Code Health: Eliminate YAGNI Smells

This is another post in our Code Health series. A version of this post originally appeared in Google bathrooms worldwide as a Google Testing on the Toilet episode. You can download a printer-friendly version to display in your office.

By Marc Eaddy

The majority of software development costs are due to maintenance. One way to reduce maintenance costs is to implement something only when you actually need it, a.k.a. the “You Aren't Gonna Need It” (YAGNI) design principle. How do you spot unnecessary code? Follow your nose!

A code smell is a code pattern that usually indicates a design flaw. For example, creating a base class or interface with only one subclass may indicate a speculation that more subclasses will be needed in the future. Instead, practice incremental development and design: don't add the second subclass until it is actually needed.

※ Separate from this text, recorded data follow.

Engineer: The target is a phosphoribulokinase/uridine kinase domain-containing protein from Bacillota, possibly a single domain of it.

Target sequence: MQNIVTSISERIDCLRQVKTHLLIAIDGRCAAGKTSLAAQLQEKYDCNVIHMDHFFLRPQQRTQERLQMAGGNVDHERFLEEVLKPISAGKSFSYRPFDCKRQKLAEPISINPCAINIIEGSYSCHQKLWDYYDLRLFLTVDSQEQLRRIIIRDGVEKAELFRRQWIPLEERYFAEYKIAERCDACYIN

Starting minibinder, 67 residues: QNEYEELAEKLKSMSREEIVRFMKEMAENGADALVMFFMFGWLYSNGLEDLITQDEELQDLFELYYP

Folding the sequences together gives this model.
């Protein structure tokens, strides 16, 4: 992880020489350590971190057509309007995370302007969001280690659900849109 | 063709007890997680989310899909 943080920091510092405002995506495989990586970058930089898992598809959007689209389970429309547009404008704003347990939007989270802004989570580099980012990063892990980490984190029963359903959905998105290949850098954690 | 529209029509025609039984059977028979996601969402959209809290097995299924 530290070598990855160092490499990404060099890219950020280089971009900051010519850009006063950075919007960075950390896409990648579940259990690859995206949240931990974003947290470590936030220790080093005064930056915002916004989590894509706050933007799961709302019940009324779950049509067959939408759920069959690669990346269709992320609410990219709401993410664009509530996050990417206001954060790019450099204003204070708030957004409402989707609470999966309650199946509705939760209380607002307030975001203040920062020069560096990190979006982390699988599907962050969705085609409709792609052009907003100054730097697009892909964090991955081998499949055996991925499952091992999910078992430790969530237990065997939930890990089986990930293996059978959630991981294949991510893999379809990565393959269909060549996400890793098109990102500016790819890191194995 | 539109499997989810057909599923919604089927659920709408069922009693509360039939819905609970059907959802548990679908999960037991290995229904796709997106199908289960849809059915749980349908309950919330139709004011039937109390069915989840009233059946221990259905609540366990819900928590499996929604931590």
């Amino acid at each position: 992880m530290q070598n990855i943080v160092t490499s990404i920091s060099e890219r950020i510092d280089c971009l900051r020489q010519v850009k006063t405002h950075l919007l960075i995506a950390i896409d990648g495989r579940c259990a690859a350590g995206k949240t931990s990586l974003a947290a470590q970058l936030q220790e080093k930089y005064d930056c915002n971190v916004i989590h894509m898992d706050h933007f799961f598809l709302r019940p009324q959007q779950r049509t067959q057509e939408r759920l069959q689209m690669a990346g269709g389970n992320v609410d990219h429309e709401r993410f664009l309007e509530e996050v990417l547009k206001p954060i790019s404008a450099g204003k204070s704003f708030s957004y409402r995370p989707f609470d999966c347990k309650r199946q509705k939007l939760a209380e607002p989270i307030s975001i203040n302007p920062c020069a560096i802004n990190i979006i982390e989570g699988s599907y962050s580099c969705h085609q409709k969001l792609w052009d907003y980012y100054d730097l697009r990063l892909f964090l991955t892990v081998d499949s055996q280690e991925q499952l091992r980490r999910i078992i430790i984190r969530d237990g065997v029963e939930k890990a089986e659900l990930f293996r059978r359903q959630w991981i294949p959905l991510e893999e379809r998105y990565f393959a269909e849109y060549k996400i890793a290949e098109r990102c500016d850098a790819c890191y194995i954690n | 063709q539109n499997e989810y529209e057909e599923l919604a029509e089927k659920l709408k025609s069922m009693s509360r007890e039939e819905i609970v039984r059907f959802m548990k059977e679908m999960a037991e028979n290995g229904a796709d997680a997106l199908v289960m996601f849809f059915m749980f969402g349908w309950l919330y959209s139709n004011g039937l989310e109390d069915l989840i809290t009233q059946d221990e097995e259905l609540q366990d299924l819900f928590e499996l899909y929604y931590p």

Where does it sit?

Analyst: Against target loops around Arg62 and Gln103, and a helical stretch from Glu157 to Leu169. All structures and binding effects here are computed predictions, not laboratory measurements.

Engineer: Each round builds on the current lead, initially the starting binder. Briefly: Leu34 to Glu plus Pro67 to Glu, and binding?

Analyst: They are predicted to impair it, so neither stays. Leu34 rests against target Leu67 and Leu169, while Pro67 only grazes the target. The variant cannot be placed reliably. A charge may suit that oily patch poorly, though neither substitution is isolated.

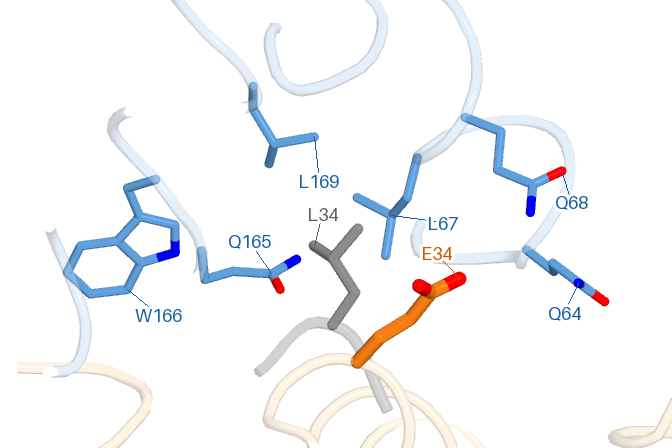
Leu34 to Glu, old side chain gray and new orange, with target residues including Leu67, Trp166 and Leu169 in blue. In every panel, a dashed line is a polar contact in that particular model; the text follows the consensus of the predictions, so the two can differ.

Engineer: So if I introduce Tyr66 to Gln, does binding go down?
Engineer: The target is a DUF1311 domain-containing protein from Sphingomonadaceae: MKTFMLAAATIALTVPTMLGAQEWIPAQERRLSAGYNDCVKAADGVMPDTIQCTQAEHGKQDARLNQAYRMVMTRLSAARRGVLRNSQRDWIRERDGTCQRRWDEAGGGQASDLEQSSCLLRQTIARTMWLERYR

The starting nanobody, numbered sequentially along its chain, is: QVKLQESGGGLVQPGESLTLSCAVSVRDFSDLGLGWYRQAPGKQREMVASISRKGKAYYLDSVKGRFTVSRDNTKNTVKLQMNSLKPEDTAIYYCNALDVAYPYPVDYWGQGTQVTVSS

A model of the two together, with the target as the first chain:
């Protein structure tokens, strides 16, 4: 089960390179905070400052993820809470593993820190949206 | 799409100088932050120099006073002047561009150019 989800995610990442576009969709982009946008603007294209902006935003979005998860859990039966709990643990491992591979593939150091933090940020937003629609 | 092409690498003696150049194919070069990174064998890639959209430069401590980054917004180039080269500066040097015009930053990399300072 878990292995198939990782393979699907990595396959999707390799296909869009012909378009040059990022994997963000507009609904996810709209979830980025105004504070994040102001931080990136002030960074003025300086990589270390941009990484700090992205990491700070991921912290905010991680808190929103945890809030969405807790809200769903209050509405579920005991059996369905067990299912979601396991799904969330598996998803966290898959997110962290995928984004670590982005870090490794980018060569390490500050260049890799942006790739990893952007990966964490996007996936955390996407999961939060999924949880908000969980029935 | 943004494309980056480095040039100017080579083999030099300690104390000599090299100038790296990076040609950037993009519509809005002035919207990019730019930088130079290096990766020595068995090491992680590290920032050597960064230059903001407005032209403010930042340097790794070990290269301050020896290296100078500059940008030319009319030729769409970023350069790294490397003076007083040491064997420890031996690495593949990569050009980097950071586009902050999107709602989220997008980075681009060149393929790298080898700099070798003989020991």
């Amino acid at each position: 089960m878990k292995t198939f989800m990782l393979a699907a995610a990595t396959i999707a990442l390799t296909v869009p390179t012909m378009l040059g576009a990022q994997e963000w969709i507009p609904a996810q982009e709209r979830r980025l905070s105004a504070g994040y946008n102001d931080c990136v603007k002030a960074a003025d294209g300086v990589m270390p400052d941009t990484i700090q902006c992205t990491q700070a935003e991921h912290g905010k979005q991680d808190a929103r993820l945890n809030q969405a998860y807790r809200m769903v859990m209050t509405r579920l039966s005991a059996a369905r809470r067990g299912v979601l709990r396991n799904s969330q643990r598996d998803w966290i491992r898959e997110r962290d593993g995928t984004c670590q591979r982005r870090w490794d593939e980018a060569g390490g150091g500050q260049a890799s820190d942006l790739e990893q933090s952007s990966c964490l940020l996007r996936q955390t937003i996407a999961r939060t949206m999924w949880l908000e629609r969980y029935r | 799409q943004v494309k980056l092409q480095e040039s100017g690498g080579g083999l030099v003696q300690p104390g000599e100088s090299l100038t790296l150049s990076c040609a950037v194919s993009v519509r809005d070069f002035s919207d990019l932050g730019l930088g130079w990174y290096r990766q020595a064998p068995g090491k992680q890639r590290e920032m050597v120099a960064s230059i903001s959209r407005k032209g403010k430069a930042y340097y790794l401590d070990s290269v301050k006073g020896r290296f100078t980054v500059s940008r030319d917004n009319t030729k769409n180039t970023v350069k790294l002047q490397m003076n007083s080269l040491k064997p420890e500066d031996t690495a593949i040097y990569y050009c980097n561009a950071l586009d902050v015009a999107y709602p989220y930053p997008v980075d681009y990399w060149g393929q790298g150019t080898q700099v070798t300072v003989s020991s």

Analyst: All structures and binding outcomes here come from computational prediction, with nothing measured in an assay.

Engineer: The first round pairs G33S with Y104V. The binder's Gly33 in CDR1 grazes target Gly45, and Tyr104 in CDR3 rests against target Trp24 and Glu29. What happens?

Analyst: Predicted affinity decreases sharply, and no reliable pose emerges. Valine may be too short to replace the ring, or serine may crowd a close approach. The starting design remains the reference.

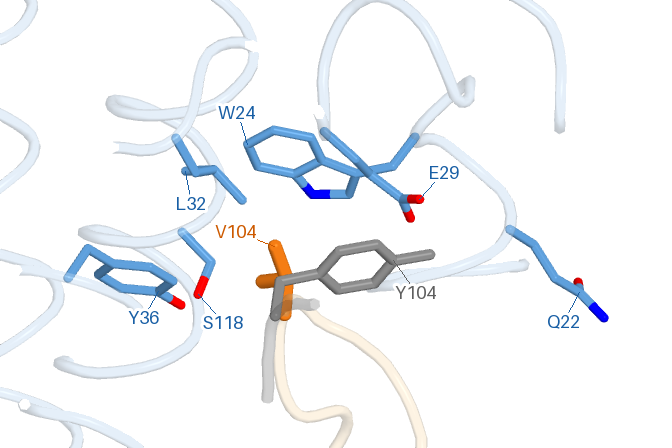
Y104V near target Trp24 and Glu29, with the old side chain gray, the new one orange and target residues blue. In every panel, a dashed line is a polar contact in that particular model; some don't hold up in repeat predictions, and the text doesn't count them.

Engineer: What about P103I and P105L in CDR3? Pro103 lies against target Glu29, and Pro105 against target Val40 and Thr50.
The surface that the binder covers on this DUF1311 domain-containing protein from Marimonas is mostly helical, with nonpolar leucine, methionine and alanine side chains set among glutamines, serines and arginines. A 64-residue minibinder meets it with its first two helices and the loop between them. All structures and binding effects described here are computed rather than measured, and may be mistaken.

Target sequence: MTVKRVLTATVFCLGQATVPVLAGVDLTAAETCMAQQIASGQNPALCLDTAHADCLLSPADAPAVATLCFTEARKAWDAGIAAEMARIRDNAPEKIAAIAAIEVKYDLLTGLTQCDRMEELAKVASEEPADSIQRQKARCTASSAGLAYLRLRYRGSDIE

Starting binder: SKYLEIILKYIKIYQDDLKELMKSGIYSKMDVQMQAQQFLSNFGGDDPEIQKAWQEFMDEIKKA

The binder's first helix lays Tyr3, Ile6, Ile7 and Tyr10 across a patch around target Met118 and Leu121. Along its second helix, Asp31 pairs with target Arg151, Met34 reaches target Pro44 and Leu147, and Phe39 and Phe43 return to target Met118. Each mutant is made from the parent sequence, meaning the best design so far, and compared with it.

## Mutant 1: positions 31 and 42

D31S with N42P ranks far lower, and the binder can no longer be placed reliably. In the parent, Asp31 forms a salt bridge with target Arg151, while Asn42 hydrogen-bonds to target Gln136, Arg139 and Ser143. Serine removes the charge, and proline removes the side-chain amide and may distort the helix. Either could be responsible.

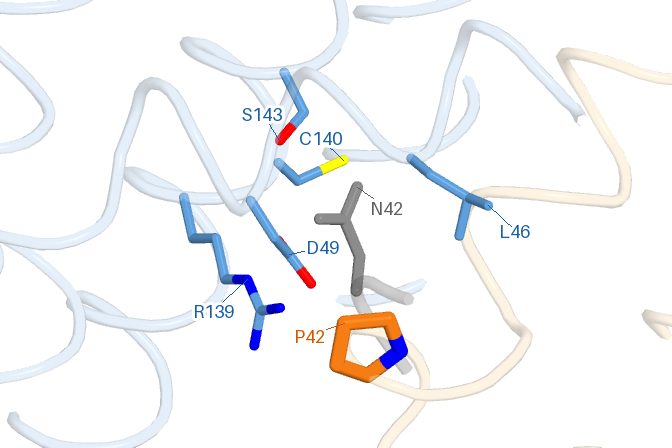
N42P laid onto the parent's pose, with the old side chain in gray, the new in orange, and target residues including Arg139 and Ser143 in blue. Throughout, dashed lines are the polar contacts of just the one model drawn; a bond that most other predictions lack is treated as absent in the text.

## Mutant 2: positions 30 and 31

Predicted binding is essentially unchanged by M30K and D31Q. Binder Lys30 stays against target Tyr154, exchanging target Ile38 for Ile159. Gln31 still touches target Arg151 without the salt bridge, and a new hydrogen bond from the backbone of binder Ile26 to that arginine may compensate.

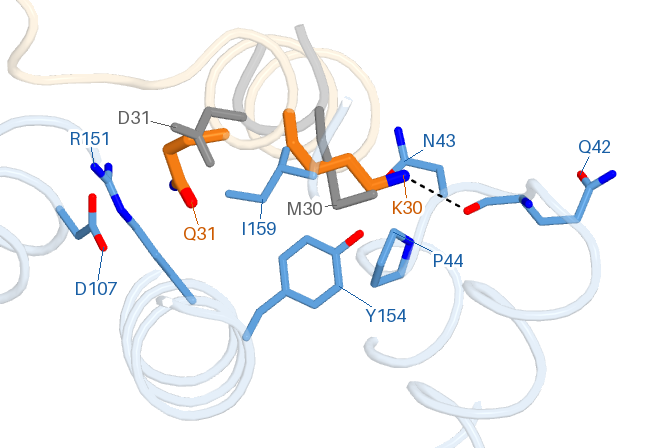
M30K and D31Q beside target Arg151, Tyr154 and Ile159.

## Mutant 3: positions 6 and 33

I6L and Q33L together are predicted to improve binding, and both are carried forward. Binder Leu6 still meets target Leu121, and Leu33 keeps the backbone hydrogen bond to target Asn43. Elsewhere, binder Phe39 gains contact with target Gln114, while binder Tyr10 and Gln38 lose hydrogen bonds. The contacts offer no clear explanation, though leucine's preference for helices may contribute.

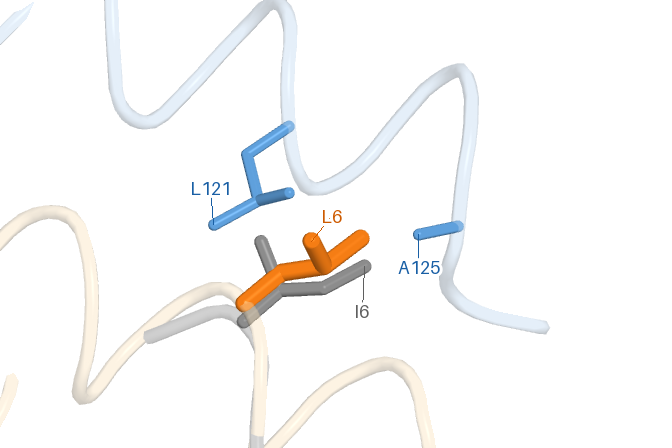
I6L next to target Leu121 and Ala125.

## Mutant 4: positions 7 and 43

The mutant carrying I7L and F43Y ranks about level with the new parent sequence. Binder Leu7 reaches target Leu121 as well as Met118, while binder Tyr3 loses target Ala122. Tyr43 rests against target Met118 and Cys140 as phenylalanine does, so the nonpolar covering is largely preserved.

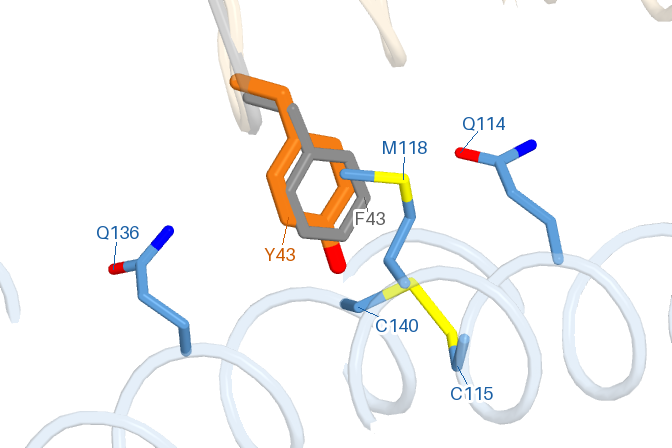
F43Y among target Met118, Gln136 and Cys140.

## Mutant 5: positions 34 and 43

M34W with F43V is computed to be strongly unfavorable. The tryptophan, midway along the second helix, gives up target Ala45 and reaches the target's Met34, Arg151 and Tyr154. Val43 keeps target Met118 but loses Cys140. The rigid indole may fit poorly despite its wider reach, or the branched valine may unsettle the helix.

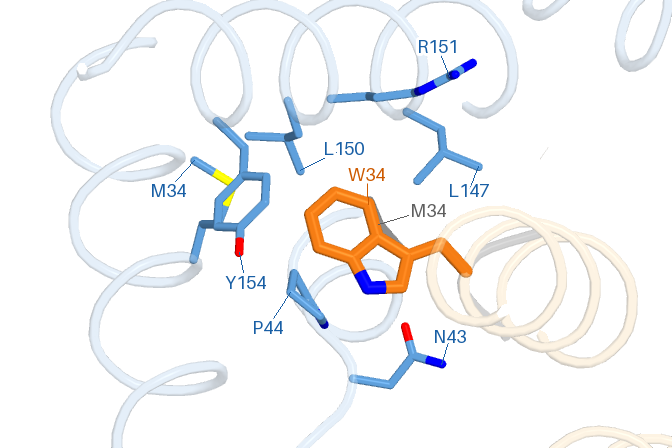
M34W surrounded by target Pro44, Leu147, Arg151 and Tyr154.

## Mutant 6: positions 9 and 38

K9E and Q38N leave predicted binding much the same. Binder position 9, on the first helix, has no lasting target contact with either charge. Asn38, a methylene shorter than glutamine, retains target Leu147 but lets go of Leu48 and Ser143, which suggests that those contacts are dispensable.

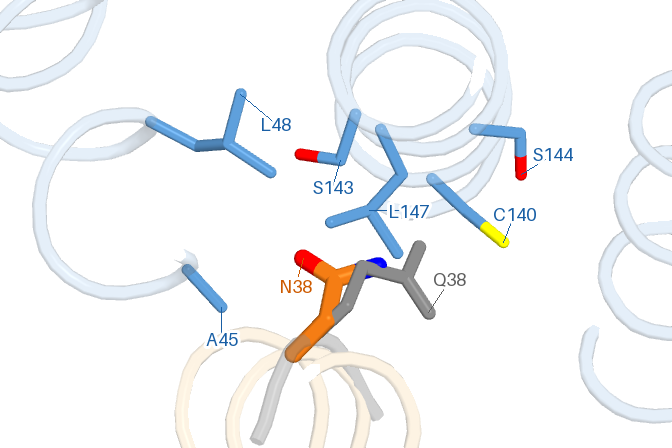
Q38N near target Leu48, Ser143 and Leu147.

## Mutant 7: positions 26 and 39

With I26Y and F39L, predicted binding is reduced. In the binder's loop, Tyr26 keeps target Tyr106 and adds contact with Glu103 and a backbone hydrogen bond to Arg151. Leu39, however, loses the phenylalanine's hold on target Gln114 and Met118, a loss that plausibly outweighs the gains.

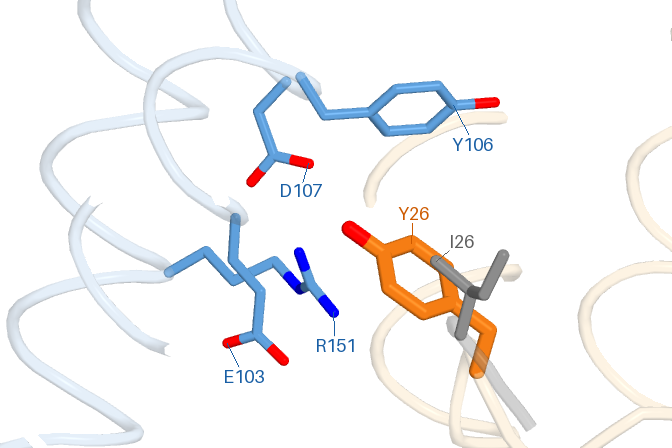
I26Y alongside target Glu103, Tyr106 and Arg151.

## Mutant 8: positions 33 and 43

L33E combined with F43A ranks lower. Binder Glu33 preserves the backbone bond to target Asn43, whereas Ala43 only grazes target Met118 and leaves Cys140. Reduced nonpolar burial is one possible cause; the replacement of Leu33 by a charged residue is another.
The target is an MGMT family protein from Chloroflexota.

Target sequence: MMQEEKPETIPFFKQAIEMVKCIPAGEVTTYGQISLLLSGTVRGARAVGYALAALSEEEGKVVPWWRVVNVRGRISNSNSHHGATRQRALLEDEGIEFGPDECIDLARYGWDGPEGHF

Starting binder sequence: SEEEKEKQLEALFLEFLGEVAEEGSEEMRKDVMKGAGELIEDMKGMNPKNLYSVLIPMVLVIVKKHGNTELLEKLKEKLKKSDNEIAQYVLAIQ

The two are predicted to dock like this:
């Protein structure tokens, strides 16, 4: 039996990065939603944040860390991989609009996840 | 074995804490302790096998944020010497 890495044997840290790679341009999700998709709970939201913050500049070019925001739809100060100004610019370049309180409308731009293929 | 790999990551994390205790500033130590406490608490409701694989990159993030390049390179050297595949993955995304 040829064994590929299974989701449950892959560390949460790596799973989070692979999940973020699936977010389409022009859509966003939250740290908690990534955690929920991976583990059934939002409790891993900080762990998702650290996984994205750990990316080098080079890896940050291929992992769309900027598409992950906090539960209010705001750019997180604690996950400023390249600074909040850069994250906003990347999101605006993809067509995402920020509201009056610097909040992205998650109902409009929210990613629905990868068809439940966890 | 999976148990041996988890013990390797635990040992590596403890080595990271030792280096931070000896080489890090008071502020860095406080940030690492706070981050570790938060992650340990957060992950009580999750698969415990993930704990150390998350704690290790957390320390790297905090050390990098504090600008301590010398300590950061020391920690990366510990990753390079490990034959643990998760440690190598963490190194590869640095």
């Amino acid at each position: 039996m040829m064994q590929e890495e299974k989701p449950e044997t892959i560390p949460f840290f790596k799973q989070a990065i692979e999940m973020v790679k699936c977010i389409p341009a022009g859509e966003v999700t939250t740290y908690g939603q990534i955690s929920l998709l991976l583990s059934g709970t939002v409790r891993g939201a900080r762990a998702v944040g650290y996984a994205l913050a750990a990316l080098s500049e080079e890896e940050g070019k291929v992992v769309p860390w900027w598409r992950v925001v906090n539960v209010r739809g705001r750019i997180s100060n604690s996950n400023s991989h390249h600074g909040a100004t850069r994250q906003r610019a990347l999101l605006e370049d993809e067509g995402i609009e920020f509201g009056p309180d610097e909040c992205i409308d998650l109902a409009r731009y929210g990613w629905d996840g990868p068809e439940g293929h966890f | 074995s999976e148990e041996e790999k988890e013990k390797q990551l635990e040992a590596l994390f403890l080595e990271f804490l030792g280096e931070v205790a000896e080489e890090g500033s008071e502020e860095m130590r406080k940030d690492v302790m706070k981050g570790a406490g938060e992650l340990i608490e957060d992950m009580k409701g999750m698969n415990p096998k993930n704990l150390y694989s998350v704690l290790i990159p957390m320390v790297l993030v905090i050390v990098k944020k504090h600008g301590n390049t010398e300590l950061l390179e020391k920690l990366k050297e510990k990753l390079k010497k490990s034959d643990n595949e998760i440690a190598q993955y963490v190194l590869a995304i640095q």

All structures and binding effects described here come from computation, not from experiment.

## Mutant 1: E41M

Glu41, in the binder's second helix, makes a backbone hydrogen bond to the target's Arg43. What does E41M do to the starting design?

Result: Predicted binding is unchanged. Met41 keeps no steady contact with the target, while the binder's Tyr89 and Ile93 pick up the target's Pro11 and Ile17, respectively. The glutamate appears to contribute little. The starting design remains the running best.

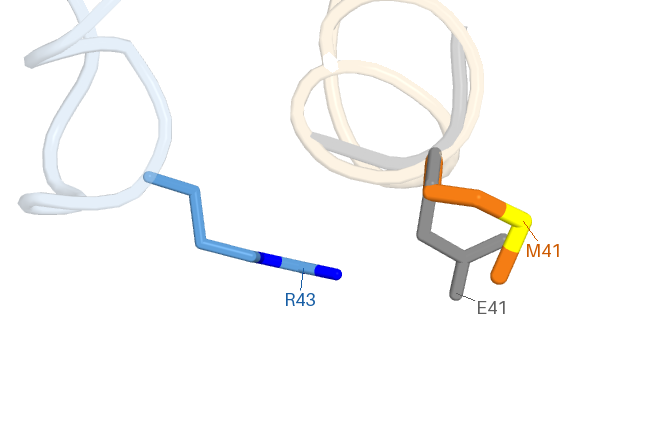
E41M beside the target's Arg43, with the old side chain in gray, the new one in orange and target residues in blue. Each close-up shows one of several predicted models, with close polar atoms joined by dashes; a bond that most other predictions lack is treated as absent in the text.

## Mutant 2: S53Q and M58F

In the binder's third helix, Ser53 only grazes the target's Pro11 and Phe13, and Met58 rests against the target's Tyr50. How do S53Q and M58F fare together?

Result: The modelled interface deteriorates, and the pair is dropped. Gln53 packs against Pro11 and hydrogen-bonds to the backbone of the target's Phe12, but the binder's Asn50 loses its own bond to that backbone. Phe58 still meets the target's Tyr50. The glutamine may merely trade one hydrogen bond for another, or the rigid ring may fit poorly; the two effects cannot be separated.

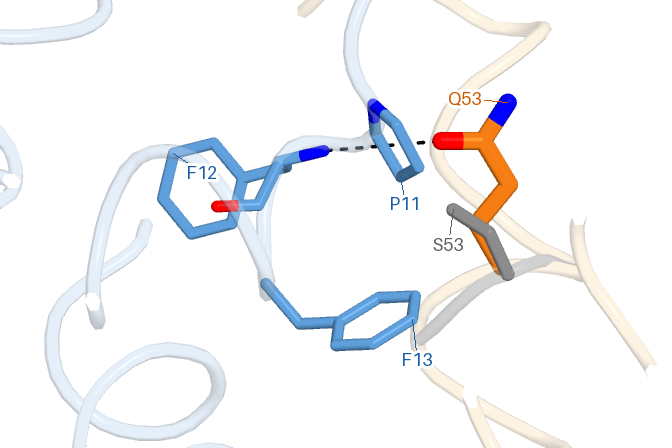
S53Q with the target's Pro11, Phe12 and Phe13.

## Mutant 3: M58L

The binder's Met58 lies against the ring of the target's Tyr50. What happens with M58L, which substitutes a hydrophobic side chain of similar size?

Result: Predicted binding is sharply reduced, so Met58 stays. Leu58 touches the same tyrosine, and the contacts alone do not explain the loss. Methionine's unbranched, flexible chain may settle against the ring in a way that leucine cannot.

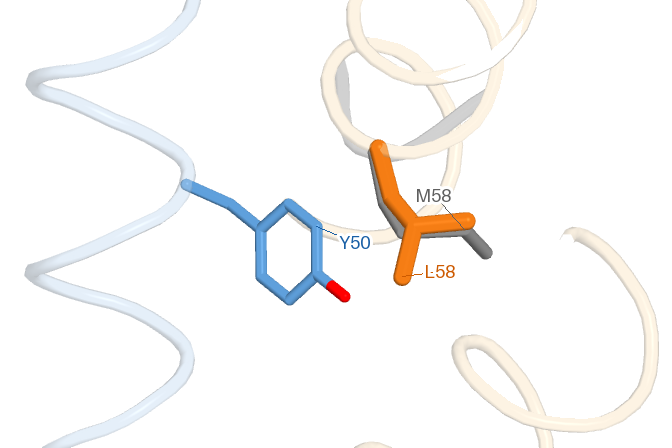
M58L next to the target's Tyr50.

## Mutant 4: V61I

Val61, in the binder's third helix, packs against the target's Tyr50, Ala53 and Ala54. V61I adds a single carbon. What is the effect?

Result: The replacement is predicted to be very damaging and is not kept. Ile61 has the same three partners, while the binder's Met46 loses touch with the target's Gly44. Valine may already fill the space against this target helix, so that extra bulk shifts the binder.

The following C++ code has many YAGNI smells:
class Mammal { ...
virtual Status Sleep(bool hibernate) = 0;
};
class Human : public Mammal { ...
virtual Status Sleep(bool hibernate) {
age += hibernate ? kSevenMonths : kSevenHours;
return OK;
}
};

Maintainers are burdened with understanding, documenting, and testing both classes when only one is really needed. Code must handle the case when hibernate is true, even though all callers pass false, as well as the case when Sleep returns an error, even though that never happens. This results in unnecessary code that never executes. Eliminating those smells simplifies the code:

class Human { ...
void Sleep() { age += kSevenHours; }
};

Here are some other YAGNI smells:
  • Code that has never been executed other than by tests (a.k.a. code that is dead on arrival)
  • Classes designed to be subclassed (have virtual methods and/or protected members) that are not actually subclassed
  • Public or protected methods or fields that could be private
  • Parameters, variables, or flags that always have the same value
Thankfully, YAGNI smells, and code smells in general, are often easy to spot by looking for simple patterns and are easy to eliminate using simple refactorings.

Are you thinking of adding code that won't be used today? Trust me, you aren't gonna need it!